- _Directions for this task_:
Of the lines below, copy those that hold the word "User".

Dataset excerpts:
⁂
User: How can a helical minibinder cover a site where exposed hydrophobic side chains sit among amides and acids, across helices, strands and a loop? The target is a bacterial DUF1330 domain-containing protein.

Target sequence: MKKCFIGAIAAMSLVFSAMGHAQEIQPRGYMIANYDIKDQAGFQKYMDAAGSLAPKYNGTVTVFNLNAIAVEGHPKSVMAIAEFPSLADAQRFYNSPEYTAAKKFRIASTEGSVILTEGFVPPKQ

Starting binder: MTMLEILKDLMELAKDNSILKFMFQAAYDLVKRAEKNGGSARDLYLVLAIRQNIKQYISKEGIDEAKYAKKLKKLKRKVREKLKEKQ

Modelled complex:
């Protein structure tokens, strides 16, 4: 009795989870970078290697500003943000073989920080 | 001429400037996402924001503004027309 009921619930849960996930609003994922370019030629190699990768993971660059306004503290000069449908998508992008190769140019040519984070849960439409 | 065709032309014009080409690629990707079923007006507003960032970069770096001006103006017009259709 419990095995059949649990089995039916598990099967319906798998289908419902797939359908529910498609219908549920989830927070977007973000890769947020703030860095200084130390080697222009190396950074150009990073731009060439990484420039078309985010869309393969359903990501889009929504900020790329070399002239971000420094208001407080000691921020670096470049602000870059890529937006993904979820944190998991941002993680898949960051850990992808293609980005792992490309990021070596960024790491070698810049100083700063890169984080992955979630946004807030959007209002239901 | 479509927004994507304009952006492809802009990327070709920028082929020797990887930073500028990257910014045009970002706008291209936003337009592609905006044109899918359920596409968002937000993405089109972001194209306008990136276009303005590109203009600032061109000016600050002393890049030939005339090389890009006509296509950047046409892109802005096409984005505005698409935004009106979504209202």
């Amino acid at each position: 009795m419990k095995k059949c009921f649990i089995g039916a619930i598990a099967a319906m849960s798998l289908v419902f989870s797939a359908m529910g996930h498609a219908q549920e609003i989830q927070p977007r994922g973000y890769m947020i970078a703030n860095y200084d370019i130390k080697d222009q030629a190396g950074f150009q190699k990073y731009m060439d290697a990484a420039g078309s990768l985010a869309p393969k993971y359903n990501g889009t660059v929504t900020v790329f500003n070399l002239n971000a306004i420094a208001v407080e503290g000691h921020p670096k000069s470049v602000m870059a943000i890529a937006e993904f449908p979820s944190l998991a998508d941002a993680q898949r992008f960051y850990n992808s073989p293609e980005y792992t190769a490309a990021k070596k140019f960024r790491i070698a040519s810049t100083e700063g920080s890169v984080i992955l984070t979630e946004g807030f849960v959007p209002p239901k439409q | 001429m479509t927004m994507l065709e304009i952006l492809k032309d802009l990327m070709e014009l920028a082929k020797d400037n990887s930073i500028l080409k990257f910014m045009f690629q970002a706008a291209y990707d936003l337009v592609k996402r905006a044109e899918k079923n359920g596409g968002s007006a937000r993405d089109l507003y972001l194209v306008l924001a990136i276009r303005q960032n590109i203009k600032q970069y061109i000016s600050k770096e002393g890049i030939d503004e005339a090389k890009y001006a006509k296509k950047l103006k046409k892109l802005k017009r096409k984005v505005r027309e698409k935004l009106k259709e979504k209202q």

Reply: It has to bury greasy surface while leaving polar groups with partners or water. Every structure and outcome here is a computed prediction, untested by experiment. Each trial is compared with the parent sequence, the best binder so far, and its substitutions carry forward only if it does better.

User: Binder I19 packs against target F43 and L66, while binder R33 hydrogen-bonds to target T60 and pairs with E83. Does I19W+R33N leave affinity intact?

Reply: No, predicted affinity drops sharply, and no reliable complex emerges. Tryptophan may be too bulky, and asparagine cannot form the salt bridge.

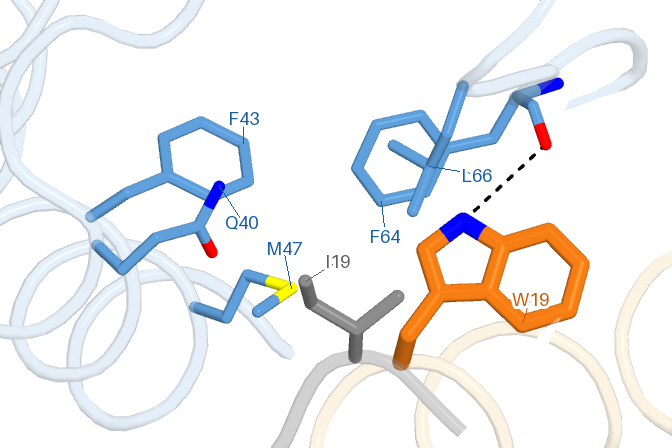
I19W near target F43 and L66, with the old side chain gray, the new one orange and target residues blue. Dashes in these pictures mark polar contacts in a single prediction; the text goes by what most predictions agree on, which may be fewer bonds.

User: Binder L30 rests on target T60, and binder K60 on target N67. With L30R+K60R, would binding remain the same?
⁂
- _Written answer_:
User: How can a helical minibinder cover a site where exposed hydrophobic side chains sit among amides and acids, across helices, strands and a loop? The target is a bacterial DUF1330 domain-containing protein.
User: Binder I19 packs against target F43 and L66, while binder R33 hydrogen-bonds to target T60 and pairs with E83. Does I19W+R33N leave affinity intact?
User: Binder L30 rests on target T60, and binder K60 on target N67. With L30R+K60R, would binding remain the same?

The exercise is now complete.